INFORMATION PROVIDED »
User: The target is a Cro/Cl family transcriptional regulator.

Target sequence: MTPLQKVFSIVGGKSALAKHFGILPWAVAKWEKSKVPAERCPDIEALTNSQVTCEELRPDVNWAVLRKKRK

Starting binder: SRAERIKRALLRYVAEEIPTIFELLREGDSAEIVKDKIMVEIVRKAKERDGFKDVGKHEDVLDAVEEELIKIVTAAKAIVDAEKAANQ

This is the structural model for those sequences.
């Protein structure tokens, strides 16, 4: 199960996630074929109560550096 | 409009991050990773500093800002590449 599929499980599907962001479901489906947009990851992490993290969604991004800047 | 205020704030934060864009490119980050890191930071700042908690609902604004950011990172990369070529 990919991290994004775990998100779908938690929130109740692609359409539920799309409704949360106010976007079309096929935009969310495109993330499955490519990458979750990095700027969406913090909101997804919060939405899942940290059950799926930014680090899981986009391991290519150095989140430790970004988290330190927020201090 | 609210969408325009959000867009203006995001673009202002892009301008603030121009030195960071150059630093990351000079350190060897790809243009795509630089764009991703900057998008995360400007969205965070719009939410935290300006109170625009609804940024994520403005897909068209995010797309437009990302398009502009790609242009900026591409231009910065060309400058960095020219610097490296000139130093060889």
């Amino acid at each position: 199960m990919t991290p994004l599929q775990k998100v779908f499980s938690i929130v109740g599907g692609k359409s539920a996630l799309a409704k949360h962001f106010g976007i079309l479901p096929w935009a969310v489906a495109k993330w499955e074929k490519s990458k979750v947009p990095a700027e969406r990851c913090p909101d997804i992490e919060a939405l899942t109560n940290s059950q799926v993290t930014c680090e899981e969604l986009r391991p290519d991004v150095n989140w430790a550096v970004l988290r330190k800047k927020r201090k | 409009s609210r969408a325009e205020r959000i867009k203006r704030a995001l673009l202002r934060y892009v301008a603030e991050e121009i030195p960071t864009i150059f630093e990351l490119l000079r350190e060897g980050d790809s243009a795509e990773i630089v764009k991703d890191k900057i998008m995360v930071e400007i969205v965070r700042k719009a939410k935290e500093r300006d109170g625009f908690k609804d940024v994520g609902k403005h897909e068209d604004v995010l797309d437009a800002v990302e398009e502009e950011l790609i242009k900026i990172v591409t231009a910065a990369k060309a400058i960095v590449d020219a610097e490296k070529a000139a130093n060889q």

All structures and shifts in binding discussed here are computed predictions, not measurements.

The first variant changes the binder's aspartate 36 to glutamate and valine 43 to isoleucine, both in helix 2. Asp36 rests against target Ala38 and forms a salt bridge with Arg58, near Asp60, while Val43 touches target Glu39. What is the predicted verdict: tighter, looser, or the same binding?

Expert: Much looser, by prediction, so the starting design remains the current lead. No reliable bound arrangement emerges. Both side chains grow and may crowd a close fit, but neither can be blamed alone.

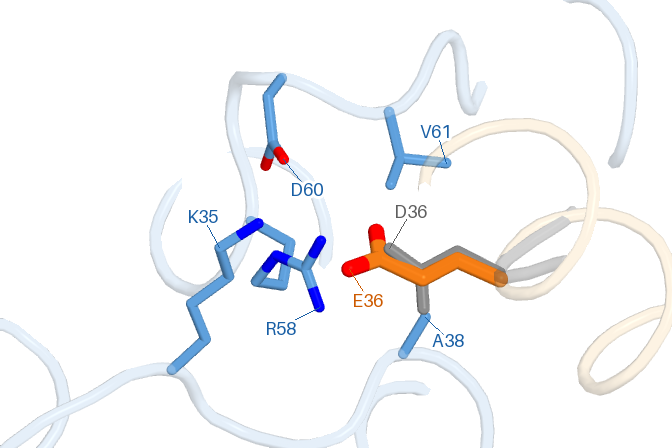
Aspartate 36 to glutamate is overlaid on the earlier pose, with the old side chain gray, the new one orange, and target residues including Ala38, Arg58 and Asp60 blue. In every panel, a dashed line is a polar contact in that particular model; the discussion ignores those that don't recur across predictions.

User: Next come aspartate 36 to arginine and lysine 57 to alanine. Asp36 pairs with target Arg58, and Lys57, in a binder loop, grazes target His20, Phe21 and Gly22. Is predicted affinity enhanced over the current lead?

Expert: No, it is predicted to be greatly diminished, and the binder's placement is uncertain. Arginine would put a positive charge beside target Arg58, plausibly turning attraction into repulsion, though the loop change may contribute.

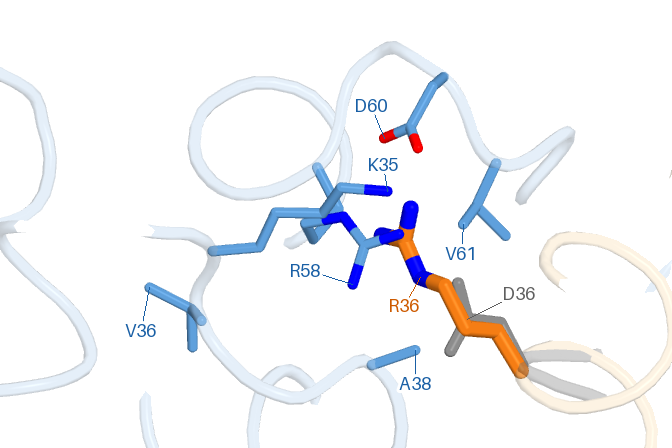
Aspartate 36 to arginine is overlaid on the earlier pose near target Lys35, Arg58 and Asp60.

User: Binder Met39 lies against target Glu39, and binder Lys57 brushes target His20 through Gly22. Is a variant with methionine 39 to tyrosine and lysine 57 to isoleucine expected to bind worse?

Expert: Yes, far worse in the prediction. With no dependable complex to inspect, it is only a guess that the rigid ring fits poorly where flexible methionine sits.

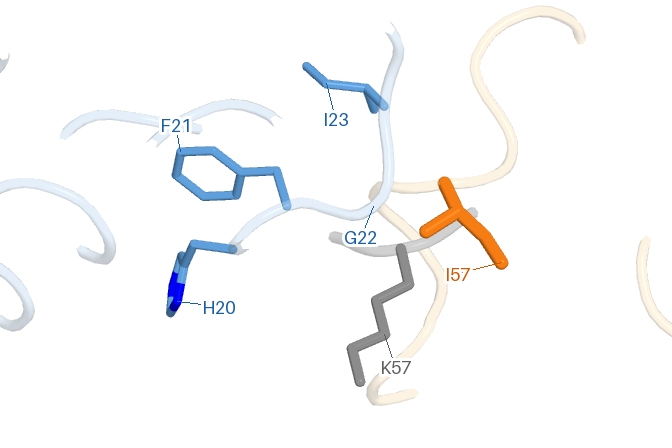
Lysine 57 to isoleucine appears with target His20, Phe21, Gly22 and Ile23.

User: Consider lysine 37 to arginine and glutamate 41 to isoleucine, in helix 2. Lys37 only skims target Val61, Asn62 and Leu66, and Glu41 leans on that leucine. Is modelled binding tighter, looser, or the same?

* * *

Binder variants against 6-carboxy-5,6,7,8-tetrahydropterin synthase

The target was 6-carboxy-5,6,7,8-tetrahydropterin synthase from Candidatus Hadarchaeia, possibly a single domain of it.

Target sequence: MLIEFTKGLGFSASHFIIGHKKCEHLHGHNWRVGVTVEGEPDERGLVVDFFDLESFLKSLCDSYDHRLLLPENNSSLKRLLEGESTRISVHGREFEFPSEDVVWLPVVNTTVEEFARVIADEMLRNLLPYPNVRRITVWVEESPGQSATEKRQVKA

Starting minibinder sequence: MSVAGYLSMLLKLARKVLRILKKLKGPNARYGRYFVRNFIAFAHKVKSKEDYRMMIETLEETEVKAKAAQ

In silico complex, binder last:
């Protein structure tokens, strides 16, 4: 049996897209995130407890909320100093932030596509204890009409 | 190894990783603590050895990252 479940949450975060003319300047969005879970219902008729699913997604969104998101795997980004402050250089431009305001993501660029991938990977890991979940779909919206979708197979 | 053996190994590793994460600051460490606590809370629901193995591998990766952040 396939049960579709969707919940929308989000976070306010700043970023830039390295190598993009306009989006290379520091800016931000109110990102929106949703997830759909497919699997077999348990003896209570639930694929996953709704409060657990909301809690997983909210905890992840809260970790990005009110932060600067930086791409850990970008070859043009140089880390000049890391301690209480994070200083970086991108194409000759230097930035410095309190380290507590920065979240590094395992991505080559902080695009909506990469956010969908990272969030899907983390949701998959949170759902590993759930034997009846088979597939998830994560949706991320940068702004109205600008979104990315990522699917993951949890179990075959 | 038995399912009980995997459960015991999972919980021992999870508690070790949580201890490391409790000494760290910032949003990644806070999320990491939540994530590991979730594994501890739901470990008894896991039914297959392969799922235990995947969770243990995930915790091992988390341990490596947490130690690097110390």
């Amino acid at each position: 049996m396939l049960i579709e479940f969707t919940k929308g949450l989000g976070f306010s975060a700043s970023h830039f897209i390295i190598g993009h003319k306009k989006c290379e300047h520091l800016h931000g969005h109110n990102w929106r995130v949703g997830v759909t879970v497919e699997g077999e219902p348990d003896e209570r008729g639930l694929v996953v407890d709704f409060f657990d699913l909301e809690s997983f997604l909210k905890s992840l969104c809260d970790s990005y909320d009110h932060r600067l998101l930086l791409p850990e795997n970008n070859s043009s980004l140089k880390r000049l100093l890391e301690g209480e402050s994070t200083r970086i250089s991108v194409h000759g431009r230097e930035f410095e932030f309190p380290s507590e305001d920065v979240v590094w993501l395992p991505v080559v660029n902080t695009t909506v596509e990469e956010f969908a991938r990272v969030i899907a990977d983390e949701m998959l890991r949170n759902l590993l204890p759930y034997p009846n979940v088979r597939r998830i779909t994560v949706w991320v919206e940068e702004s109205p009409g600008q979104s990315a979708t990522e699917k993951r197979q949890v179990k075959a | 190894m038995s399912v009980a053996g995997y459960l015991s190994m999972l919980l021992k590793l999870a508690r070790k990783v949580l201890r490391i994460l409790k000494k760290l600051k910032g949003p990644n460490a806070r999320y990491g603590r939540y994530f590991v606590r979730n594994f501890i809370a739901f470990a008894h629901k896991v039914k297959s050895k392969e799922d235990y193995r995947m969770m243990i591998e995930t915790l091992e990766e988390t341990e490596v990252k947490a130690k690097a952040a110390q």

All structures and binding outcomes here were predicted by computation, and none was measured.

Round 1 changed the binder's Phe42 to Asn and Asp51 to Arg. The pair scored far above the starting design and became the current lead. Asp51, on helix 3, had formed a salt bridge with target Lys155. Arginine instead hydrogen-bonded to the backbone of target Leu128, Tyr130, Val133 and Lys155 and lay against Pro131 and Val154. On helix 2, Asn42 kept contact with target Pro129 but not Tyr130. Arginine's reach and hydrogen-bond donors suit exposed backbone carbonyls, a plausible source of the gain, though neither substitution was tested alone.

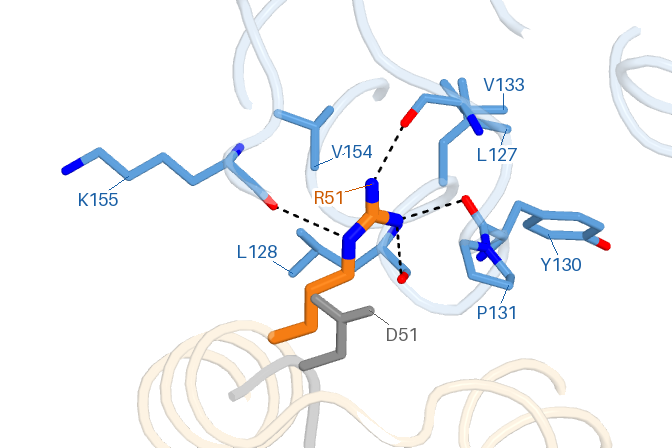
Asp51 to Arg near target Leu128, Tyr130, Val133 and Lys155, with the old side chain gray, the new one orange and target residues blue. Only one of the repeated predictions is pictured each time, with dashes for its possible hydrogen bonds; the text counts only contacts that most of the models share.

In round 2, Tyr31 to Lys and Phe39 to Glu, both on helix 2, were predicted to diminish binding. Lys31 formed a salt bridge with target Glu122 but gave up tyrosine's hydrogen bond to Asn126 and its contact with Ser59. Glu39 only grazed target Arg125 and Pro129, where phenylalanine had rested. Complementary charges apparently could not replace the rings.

ABOUT THIS TASK »
Looking at the listing above, count every line in which the string "complex" appears, and give only that count.

EXERCISE RESULT »
2